Thursday, 5 November 2009

WiMAX Network reference model

Continuing from yesterdays post.

The WiMAX network architecture is designed to meet the requirements while maximizing the use of open standards and IETF protocols in a simple all-IP architecture. Among the design requirements are supports for fixed and mobile access deployments as well as unbundling of access, connectivity, and application services to allow access infrastructure sharing and multiple access infrastructure aggregation.

The baseline WiMAX network architecture can be logically represented by a network reference model (NRM), which identifies key functional entities and reference points over which the network interoperability specifications are defined. The WiMAX NRM differentiates between network access providers (NAPs) and network service providers (NSPs). The NAP is a business entity that provides WiMAX radio access infrastructure, while the NSP is the business entity that provides IP connectivity and WiMAX services to WiMAX subscribers according to some negotiated service level agreements (SLAs) with one or more NAPs. The network architecture allows one NSP to have a relationship with multiple NAPs in one or different geographical locations. It also enables NAP sharing by multiple NSPs. In some cases the NSP may be the same business entity as the NAP.

The WiMAX NRM, as illustrated in Fig. 3, consists of several logical network entities: MSs, an access service network (ASN), and a connectivity service network (CSN), and their interactions through reference points R1–R8. Each MS, ASN, and CSN represents a logical grouping of functions as described in the following:

Mobile station (MS): generalized user equipment set providing wireless connectivity between a single or multiple hosts and the WiMAX network. In this context the term MS is used more generically to refer to both mobile and fixed device terminals.

Access service network (ASN): represents a complete set of network functions required to provide radio access to the MS. These functions include layer 2 connectivity with the MS according to IEEE 802.16 standards and WiMAX system profile, transfer of auathentication, authorization, and accounting (AAA) messages to the home NSP (HNSP), preferred NSP discovery and selection, relay functionality for establishing layer 3 (L3) connectivity with MS (i.e., IP address allocation), as well as radio resource management. To enable mobility, the ASN may also support ASN and CSN anchored mobility, paging and location management, and ASN-CSN tunneling.

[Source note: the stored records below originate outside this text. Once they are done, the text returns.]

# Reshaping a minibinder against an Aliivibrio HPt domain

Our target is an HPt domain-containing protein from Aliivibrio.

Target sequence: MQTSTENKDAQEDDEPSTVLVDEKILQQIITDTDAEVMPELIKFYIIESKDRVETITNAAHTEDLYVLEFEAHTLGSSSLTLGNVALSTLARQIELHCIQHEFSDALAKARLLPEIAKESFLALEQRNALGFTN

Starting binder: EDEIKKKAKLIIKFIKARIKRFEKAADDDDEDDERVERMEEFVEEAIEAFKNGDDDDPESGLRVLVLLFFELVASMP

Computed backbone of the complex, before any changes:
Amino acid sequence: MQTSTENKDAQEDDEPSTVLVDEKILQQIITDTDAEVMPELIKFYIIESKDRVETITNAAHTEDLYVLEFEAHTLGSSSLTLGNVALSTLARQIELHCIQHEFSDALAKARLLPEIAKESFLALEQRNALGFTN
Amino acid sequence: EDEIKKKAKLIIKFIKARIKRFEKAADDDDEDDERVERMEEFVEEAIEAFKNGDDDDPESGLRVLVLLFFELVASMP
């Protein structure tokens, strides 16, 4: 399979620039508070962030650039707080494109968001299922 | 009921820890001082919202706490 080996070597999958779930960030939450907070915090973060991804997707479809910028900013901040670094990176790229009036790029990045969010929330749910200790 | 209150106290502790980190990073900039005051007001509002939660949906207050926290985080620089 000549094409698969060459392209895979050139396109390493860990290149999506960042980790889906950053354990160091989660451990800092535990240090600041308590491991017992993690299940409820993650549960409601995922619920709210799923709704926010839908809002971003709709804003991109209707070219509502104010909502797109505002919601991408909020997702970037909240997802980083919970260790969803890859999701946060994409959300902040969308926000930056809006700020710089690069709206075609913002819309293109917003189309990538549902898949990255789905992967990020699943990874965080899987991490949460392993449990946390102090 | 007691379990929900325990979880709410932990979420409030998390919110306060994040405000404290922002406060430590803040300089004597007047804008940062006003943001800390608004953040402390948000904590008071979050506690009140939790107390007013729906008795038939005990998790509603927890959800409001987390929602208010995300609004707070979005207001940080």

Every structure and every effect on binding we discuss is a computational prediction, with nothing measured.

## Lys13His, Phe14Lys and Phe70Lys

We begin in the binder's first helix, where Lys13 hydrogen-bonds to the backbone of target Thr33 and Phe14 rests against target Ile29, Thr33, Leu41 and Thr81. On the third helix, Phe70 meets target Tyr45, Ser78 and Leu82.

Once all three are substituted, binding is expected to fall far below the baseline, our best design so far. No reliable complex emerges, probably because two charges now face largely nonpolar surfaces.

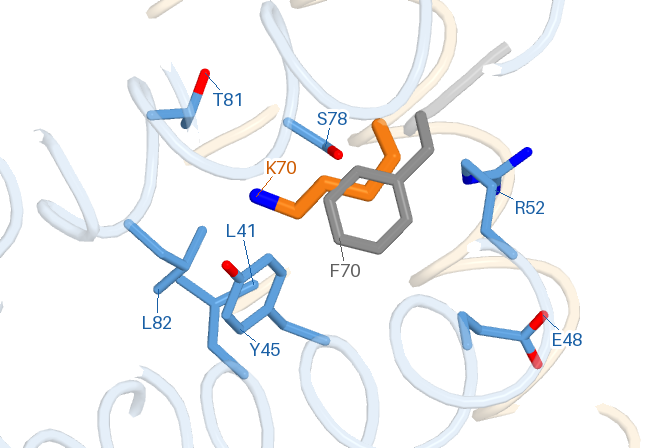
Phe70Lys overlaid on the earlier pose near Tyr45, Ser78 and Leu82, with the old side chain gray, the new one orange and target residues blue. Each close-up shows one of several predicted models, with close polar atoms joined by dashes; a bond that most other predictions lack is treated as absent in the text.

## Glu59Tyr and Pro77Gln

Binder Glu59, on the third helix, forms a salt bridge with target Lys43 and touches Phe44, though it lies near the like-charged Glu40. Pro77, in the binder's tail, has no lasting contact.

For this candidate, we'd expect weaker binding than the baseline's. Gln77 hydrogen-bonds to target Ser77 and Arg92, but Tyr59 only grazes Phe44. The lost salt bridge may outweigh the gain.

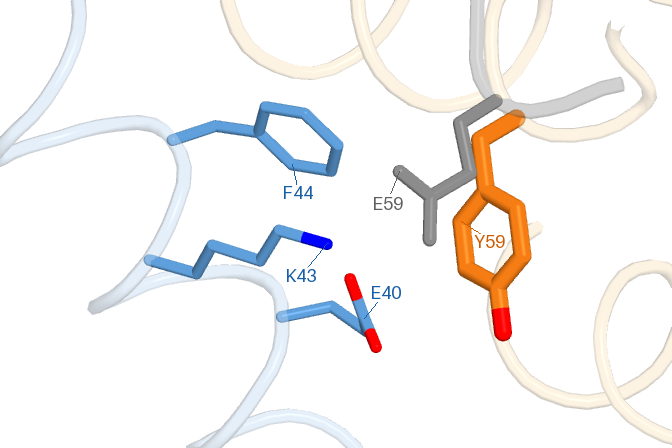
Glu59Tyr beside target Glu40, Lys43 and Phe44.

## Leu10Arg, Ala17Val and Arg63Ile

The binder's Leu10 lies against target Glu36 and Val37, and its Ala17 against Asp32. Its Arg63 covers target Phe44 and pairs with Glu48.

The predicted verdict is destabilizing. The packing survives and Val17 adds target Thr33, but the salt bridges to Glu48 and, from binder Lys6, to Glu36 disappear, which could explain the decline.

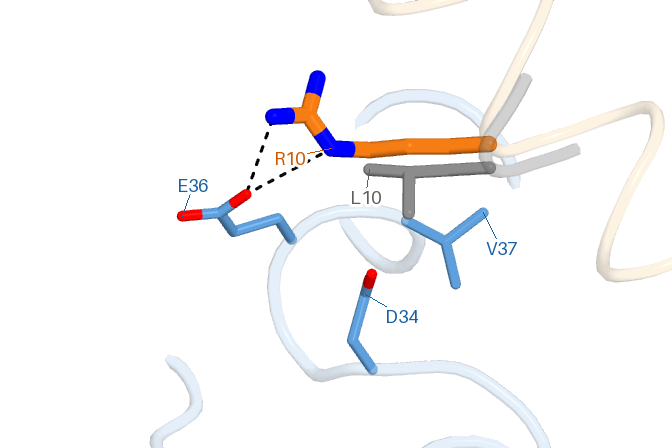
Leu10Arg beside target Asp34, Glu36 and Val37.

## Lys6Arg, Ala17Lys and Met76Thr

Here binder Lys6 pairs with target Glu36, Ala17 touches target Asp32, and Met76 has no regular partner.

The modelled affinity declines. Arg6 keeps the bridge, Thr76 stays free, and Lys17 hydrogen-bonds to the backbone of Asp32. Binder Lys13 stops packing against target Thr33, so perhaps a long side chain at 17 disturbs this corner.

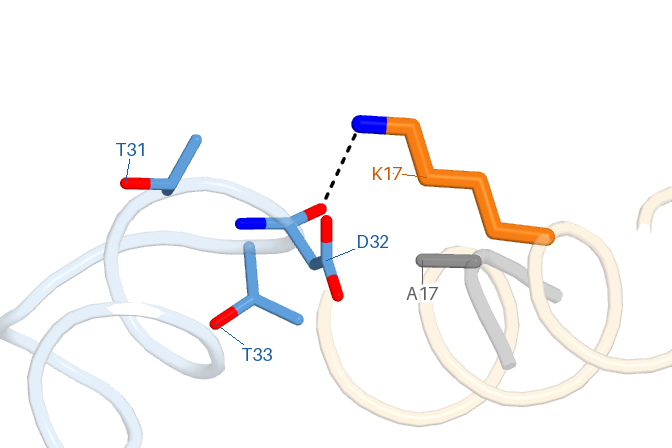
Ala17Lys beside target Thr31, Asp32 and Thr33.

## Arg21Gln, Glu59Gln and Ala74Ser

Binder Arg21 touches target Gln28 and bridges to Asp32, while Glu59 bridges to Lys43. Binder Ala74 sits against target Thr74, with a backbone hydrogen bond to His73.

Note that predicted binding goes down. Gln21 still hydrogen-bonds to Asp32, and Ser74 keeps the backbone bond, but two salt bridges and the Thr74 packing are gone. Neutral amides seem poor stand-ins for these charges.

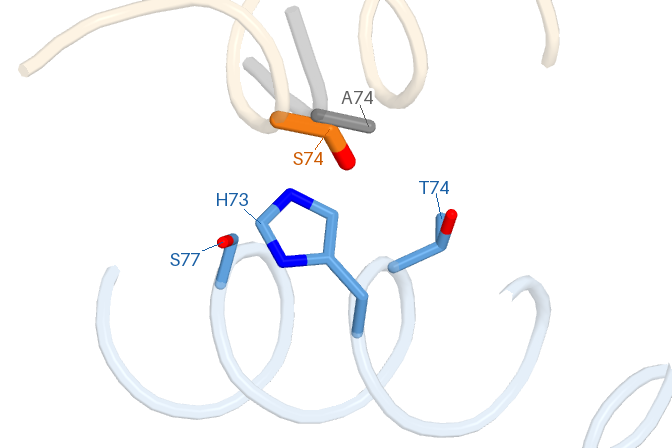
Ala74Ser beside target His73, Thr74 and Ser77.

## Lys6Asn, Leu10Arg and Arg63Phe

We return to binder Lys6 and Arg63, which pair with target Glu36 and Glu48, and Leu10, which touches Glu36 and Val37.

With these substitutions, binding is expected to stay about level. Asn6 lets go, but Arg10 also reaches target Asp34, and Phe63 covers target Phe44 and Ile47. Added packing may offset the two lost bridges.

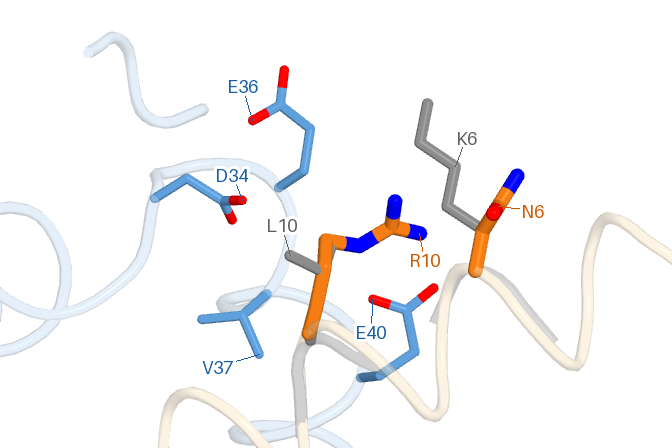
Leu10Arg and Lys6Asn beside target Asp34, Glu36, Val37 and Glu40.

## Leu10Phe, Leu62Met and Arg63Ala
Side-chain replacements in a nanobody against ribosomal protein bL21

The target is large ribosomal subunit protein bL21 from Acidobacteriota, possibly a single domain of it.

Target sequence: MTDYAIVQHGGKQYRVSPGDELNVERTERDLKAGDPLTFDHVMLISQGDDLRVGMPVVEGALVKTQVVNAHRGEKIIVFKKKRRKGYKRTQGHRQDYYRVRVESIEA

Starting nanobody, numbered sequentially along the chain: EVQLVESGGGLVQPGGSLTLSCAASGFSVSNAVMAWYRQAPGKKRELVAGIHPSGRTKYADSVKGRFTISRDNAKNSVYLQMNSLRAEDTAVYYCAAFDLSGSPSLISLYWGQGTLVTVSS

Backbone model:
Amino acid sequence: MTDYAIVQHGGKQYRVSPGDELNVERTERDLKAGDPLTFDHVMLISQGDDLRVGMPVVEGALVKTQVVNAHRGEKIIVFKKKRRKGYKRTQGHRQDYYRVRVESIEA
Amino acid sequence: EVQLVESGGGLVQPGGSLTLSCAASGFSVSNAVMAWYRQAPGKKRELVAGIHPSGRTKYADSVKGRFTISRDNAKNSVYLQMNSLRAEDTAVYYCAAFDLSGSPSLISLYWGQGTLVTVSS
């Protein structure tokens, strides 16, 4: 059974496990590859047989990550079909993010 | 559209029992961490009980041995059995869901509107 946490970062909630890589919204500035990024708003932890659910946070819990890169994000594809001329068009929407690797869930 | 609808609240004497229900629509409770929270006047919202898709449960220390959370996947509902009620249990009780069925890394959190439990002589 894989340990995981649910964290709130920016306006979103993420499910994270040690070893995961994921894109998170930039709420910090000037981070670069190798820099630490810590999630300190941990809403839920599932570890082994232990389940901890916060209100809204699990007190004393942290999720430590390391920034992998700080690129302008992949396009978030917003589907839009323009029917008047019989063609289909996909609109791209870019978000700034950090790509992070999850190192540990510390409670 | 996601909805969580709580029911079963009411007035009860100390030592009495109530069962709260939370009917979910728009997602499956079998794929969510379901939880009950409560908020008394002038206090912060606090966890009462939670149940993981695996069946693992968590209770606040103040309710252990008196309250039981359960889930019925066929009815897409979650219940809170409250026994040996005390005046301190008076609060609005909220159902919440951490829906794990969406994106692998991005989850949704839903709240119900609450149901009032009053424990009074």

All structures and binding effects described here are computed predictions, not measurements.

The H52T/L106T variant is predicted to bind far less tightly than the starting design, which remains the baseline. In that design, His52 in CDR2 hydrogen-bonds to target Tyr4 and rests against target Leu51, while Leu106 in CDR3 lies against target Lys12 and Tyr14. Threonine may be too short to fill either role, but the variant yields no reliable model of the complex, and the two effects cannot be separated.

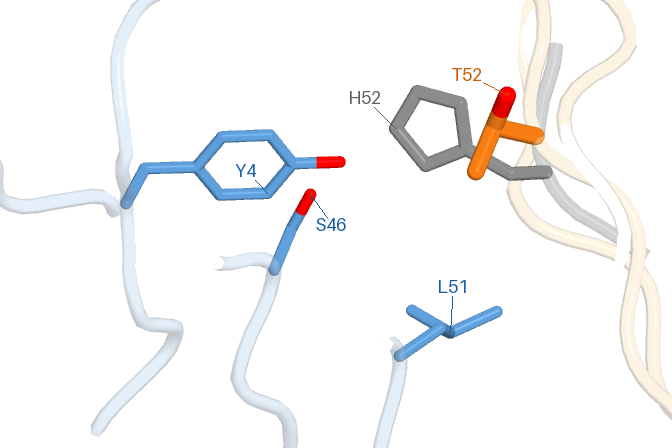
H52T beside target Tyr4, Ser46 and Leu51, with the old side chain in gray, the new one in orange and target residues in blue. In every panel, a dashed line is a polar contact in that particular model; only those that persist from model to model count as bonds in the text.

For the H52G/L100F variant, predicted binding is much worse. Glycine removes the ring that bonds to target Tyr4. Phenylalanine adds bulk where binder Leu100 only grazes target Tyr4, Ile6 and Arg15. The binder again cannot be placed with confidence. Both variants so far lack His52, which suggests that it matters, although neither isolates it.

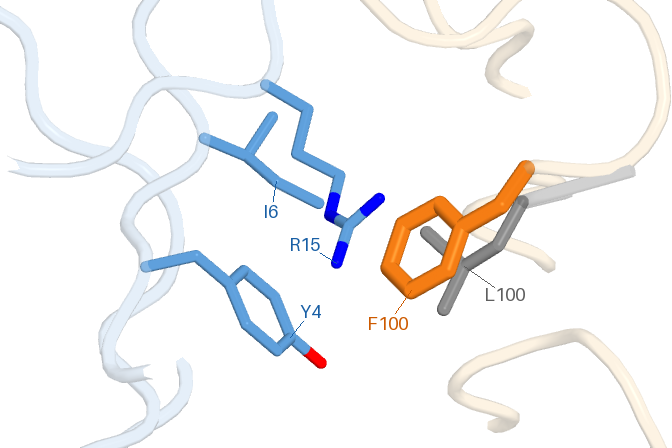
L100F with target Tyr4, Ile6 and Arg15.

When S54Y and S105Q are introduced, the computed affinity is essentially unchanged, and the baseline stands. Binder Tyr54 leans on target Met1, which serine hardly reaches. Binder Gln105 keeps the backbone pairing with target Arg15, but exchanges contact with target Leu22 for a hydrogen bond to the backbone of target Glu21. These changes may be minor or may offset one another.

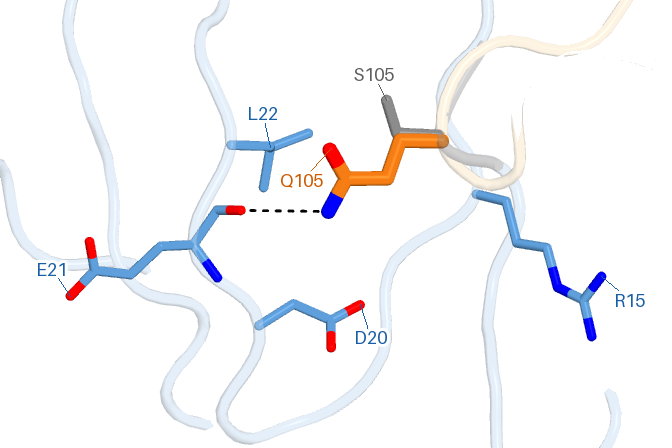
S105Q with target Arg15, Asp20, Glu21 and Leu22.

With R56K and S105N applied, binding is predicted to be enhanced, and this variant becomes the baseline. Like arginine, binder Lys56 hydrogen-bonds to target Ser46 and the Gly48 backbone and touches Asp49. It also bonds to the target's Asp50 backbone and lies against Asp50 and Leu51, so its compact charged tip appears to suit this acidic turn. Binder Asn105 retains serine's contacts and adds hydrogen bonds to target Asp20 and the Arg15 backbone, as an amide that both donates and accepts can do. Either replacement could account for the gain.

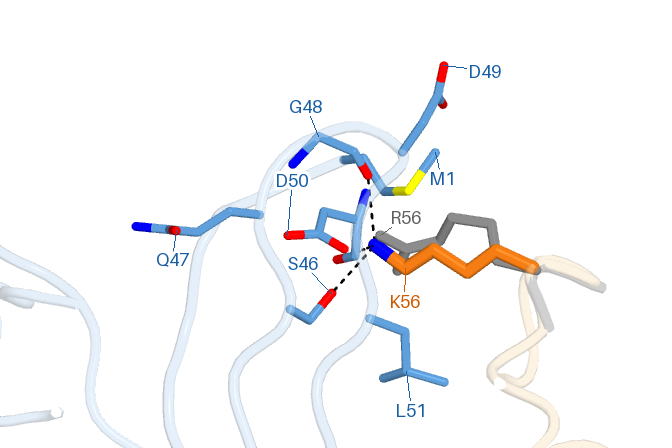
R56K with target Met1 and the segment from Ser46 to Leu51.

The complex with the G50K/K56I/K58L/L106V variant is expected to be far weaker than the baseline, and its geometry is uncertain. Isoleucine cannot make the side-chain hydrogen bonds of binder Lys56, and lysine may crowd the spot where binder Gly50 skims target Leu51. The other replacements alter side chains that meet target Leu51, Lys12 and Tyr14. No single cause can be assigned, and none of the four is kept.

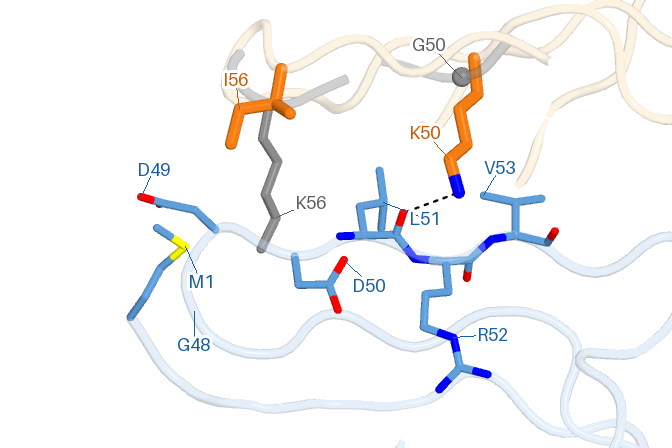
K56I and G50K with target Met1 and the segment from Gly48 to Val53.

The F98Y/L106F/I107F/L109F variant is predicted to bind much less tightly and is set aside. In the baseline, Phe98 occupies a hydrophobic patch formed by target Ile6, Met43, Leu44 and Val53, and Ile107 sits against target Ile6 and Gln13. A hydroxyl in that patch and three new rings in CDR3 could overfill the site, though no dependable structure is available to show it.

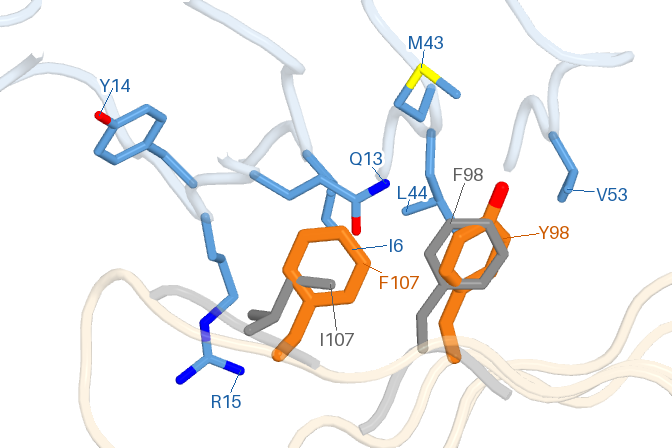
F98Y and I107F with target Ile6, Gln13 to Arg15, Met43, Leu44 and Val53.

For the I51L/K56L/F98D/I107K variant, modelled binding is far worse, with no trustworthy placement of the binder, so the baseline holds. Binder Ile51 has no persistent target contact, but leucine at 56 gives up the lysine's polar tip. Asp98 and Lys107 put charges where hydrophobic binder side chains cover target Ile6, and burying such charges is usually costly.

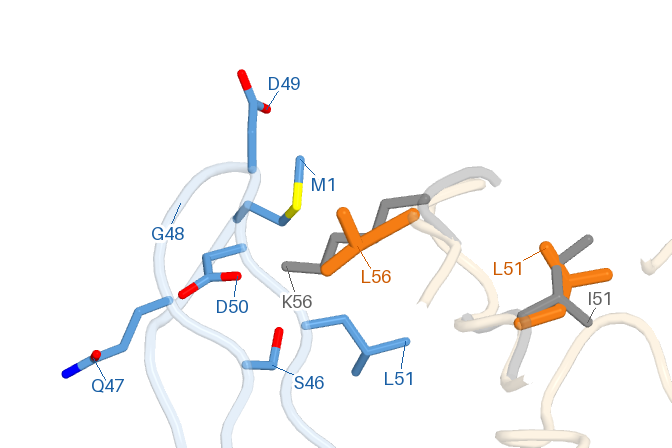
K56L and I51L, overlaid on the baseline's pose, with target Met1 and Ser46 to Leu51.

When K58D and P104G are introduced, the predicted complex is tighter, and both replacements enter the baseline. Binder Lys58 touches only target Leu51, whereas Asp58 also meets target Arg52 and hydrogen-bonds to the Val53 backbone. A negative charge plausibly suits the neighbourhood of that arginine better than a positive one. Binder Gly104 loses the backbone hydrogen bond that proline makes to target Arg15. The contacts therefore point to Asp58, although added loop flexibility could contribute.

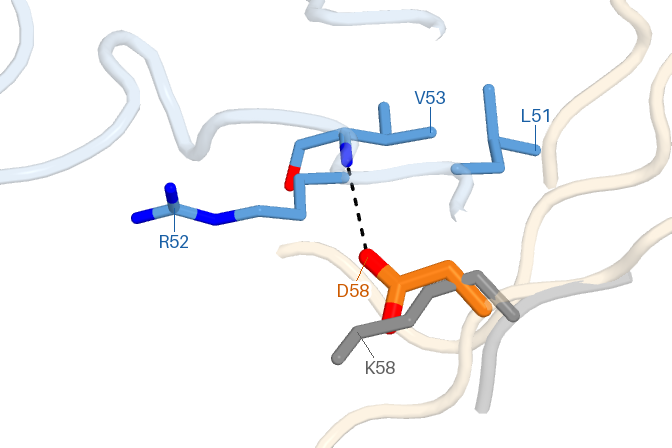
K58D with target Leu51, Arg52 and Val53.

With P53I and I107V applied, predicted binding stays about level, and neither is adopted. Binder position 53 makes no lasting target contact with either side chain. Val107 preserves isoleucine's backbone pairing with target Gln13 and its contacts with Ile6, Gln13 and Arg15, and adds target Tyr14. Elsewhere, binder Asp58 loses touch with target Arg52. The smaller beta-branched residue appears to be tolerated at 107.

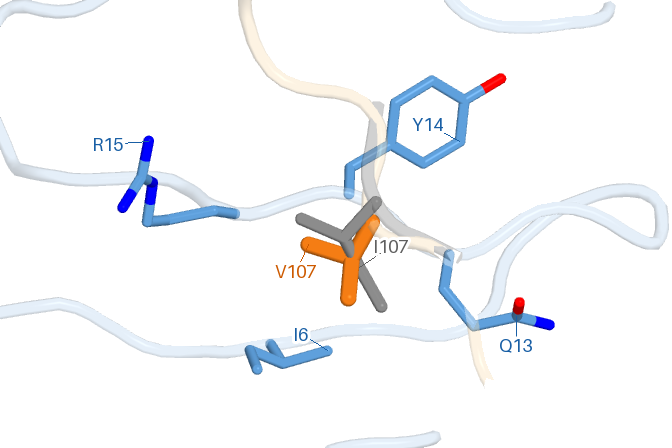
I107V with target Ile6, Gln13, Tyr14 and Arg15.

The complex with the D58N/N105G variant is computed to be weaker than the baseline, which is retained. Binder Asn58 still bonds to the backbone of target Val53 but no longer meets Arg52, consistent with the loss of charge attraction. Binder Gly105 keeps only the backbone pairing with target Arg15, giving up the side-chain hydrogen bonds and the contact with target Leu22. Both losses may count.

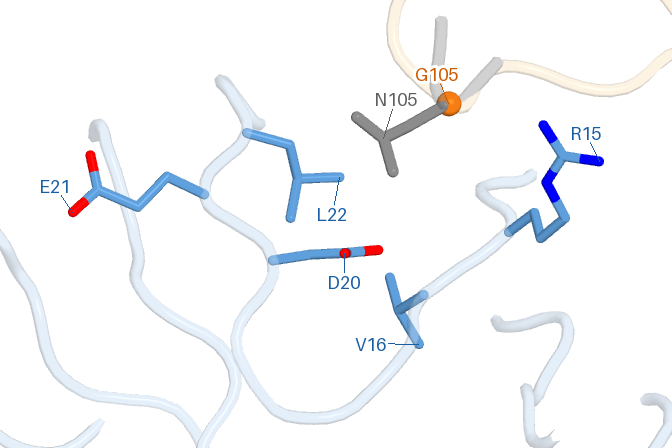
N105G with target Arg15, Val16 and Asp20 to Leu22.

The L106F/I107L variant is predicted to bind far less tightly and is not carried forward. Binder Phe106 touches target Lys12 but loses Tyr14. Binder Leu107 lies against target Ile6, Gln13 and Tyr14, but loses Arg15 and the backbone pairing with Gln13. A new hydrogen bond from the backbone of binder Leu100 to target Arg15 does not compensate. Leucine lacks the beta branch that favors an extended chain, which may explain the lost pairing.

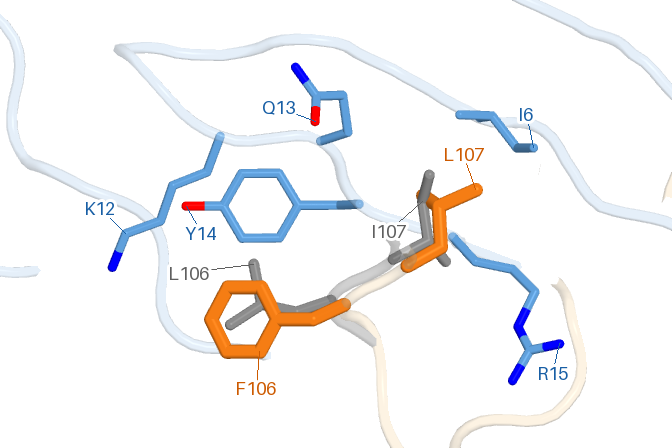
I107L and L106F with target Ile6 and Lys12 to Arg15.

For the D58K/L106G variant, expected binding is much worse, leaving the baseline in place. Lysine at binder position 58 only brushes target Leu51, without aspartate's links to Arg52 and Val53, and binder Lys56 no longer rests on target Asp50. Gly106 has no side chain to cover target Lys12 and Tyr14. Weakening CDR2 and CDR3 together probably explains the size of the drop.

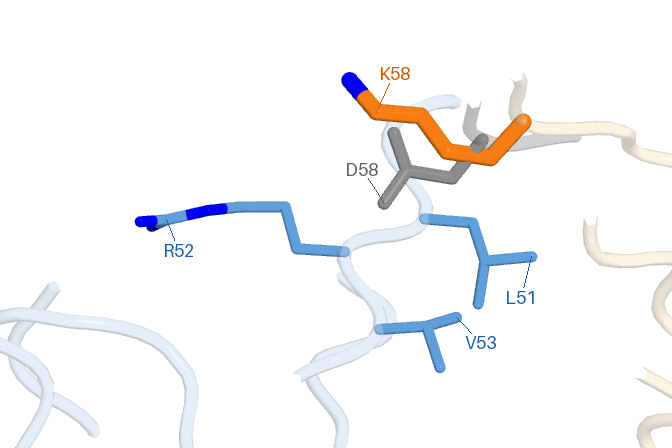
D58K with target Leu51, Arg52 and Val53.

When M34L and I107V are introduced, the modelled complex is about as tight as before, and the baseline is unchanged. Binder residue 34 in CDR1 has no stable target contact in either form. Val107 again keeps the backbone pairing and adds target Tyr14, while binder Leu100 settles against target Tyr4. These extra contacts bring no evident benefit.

Connectivity service network (CSN): a set of network functions that provide IP connectivity services to WiMAX subscriber(s). The CSN may further comprises network elements such as routers, AAA proxy/ servers, home agent, and user databases as well as interworking gateways or enhanced broadcast services and location-based services.

A CSN may be deployed as part of a green field WiMAX NSP or part of an incumbent WiMAX NSP. The following are some of the key functions of the CSN:–IP address management–AAA proxy or server–QoS policy and admission control based on user subscription profiles–ASN-CSN tunneling support –Subscriber billing and interoperator settlement–Inter-CSN tunneling for roaming–CSN-anchored inter-ASN mobility–Connectivity to Internet and managed WiMAX services such as IP multimedia services (IMS), location-based services, peer-to-peer services, and broadcast and multicast services –Over-the-air activation and provisioning of WiMAX devices

Base station (BS): a logical network entity that primarily consists of the radio related functions of an ASN interfacing with an MS over-the-air link according to MAC and PHY specifications in IEEE 802.16 specifications subject to applicable interpretations and parameters defined in the WiMAX Forum system profile. In this definition each BS is associated with one sector with one frequency assignment but may incorporate additional implementation-specific functions such as a DL and UL scheduler.

ASN gateway (ASN-GW): a logical entity that represents an aggregation of centralized functions related to QoS, security, and mobility management for all the data connections served by its association with BSs through R6t. The ASN-GW also hosts functions related to IP layer interactions with the CSN through R3 as well as interactions with other ASNs through R4 in support of mobility.

Typically multiple BSs may be logically associated with an ASN. Also, a BS may be logically connected to more than one ASN-GW to allow load balancing and redundancy options. The WiMAX network specification defines a single decomposed ASN profile (ASN C) with an open R6 interface as well as an alternative ASN profile B that may be implemented as an integrated or a decomposed ASN in which R6 is proprietary or not exposed. The normative definitions of intra-ASN reference points (R6 and R8) are only applicable to profile C. Note that in release 1.5 profile A has been removed to reduce the number of implementation options and create a better framework for network interoperability.